Quanto à primeira ordem ou estrato técnico - o da fotografia - é preciso observar que a fotografia parece sempre e de modo obsessivo a mesma; sempre frontal ou em diagonal, nunca de perfil; sempre em "pose", nunca verdadeira; sempre à maneira das "Estrelas" cinematográficas, nunca ao modo do corriqueiro quotidiano. Isso "queima" a psicologia: mas relativamente.
De fato, os lineamentos ou conotações falam por si só uma linguagem psicológica, mesmo com, e não obstante, o esforço de auto-anular-se (ainda antes de ser fotografia ou pintura) em um cliché humano.
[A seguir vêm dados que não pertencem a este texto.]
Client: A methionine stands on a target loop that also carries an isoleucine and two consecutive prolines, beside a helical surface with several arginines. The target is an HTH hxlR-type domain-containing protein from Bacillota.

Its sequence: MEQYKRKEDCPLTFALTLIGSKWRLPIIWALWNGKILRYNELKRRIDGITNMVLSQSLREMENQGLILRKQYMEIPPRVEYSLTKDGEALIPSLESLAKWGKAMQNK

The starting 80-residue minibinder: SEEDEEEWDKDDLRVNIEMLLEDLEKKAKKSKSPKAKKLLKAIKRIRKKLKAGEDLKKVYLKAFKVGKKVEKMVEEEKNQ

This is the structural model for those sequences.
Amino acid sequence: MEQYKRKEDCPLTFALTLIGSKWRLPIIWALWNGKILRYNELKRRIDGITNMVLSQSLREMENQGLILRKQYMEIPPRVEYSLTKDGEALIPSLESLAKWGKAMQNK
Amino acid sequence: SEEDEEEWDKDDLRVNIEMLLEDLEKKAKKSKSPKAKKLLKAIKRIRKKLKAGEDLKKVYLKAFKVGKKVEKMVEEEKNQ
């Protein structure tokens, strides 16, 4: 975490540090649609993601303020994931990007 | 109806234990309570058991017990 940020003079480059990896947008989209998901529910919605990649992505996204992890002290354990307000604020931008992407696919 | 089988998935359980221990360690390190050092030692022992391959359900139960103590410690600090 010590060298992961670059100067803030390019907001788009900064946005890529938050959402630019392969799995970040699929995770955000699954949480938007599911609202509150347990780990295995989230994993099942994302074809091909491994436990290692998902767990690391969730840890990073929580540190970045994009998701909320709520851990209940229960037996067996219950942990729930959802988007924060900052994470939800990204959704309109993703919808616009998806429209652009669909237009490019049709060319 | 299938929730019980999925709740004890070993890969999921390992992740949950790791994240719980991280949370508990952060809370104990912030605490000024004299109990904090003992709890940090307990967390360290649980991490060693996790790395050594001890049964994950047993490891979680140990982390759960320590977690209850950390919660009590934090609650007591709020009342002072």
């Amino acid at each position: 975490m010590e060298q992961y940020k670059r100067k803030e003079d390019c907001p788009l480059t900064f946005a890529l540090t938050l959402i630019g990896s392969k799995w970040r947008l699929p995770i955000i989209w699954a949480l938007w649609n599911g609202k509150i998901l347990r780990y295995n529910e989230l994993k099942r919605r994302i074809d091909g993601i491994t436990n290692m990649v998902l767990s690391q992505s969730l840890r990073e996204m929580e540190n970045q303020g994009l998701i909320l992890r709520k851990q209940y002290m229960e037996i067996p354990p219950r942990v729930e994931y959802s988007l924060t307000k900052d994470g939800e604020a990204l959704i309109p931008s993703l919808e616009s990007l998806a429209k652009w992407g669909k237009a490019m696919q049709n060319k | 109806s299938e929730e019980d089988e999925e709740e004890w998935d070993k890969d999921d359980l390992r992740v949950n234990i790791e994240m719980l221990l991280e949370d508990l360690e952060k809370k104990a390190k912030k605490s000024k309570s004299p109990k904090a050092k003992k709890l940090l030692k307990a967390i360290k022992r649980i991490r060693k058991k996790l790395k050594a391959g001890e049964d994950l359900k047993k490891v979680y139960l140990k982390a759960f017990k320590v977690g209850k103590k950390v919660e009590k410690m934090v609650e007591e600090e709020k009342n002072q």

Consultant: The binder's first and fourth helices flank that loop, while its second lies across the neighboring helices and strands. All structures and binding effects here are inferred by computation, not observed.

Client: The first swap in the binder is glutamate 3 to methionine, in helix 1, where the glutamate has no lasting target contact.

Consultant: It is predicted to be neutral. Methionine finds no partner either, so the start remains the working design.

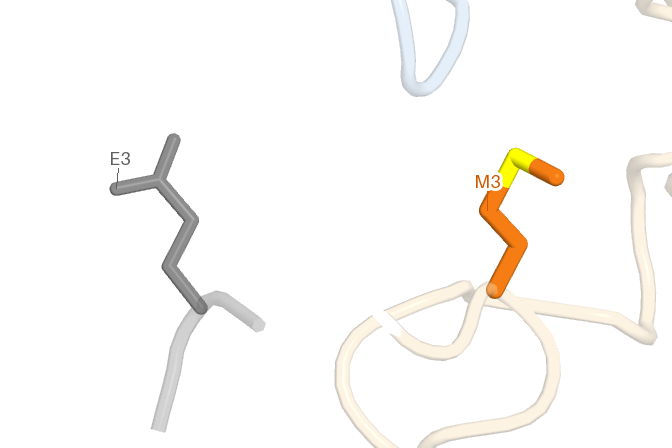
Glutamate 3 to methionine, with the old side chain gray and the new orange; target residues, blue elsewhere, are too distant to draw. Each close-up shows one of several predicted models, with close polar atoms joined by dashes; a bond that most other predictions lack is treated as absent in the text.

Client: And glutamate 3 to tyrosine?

O esforço que fazem esses Travestis para mostrar-se triunfantes não é de uma irreal e comovente humanidade? Mas além desse esforço eles não vão. Compreende-se: o "Diferente", em seu gueto permissivo de Nova York, pode triunfar conquanto não saia de um comportamento que o torne reconhecível e tolerável. A arrogância feminina desses machos é apenas a careta da vítima que quer comover o carrasco com uma risível dignidade real. E é tal careta que torna todos esses Travestis psicologicamente iguais, como dignatários bizantinos em uma abside estrelada.
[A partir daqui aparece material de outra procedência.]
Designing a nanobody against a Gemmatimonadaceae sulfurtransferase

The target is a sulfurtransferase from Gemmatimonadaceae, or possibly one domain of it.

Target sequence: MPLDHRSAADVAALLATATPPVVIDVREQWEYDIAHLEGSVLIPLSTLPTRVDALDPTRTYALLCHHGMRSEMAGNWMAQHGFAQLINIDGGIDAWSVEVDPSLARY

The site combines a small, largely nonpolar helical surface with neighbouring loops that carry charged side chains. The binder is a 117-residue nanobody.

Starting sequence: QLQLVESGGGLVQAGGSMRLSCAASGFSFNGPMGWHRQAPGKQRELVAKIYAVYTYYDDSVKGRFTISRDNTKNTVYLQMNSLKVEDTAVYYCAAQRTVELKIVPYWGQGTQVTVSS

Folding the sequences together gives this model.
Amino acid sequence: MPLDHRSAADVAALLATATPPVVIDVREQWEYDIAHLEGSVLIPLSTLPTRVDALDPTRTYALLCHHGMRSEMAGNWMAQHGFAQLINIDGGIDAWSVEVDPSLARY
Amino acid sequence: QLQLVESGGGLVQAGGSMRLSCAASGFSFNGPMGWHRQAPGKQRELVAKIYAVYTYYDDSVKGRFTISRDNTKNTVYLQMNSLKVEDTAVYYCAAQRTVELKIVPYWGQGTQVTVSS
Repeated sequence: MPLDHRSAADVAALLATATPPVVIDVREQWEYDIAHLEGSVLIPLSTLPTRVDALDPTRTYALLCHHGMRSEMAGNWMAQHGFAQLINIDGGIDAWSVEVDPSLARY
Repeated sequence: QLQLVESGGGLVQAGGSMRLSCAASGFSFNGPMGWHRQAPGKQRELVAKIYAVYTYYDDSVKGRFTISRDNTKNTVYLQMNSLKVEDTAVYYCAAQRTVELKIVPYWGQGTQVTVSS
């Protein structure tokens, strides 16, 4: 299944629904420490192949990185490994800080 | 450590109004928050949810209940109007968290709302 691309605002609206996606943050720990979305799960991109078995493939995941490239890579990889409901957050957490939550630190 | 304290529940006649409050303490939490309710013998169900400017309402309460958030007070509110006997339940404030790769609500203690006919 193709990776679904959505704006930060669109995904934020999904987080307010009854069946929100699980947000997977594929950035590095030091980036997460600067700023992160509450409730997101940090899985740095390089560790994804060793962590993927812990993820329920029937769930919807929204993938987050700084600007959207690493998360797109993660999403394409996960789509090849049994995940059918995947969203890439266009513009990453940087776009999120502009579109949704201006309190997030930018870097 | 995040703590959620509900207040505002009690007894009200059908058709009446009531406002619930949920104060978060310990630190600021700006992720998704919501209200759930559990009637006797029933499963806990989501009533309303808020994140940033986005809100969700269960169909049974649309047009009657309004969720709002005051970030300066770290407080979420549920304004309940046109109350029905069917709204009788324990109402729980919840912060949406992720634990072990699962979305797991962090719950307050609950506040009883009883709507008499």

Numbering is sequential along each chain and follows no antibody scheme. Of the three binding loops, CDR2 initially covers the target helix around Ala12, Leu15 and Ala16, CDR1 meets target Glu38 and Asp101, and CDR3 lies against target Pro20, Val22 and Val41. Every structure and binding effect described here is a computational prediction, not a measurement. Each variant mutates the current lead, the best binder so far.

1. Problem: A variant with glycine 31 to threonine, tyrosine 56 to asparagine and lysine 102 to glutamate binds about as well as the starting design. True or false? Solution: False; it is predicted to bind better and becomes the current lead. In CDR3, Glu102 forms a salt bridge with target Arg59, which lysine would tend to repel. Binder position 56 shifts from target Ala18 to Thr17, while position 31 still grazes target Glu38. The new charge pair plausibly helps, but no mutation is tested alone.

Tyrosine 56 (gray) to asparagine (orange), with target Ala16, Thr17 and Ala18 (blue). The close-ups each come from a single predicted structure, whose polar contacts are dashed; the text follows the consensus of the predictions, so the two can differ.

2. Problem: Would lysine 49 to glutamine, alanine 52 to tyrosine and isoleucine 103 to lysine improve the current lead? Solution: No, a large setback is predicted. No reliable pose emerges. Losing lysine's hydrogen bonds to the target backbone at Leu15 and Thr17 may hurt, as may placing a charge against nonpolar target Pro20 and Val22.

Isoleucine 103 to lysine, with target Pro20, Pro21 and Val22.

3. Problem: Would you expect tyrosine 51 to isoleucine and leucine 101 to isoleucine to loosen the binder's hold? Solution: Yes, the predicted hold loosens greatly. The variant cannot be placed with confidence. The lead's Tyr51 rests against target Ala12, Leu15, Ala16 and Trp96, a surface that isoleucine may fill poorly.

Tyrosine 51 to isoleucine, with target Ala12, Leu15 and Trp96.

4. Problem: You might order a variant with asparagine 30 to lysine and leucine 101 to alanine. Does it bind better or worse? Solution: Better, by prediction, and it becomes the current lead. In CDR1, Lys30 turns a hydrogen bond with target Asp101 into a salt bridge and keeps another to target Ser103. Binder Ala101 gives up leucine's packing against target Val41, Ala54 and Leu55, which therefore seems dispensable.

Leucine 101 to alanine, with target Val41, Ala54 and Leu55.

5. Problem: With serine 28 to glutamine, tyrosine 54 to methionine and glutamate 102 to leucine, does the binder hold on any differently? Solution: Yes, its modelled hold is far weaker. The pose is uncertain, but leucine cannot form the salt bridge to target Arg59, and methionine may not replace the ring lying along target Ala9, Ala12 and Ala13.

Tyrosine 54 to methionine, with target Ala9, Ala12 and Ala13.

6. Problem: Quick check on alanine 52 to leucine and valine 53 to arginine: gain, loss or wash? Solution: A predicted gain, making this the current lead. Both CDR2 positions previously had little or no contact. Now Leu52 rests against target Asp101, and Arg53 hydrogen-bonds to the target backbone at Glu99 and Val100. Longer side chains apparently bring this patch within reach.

Desse modo, também o universo de Warhol é de algum modo duplo e vive em drama opositivo. Mas a se oporem estão duas ontologias: a ontologia formal e a ontologia psicológica. A uma série de manchas (retalhos coloridos) cuja estrutura é decidida de modo apriorístico mesmo quando é parcialmente deixada à sorte, opõe-se uma série de retratos fotográficos cujo significado é também apriorístico e predeterminado.
A mensagem de Warhol para um intelectual europeu é uma unidade esclerótica do universo, na qual a única liberdade é a do artista que, substancialmente desprezando tal universo, com ele joga.
A representação do mundo exclui toda possível dialética. É, ao mesmo tempo, violentamente agressiva e desesperadamente impotente. Há, portanto, em sua perversão de "jogo" cruel, astuto e insolente, uma substancial e incrível inocência.

Pier Paolo Pasolini. Ladies and Gentlemen. In.: Saggi sulla Letteratura e sull'Arte II. Milano: Arnoldo Mondadori, 1999. A cura di Walter Siti e Silvia De Laude. pp. 2710-2714. (Tradução de Vinícius Nicastro Honesko)

Imagem: Andy Warhol. Ladies and Gentlemen. 1975.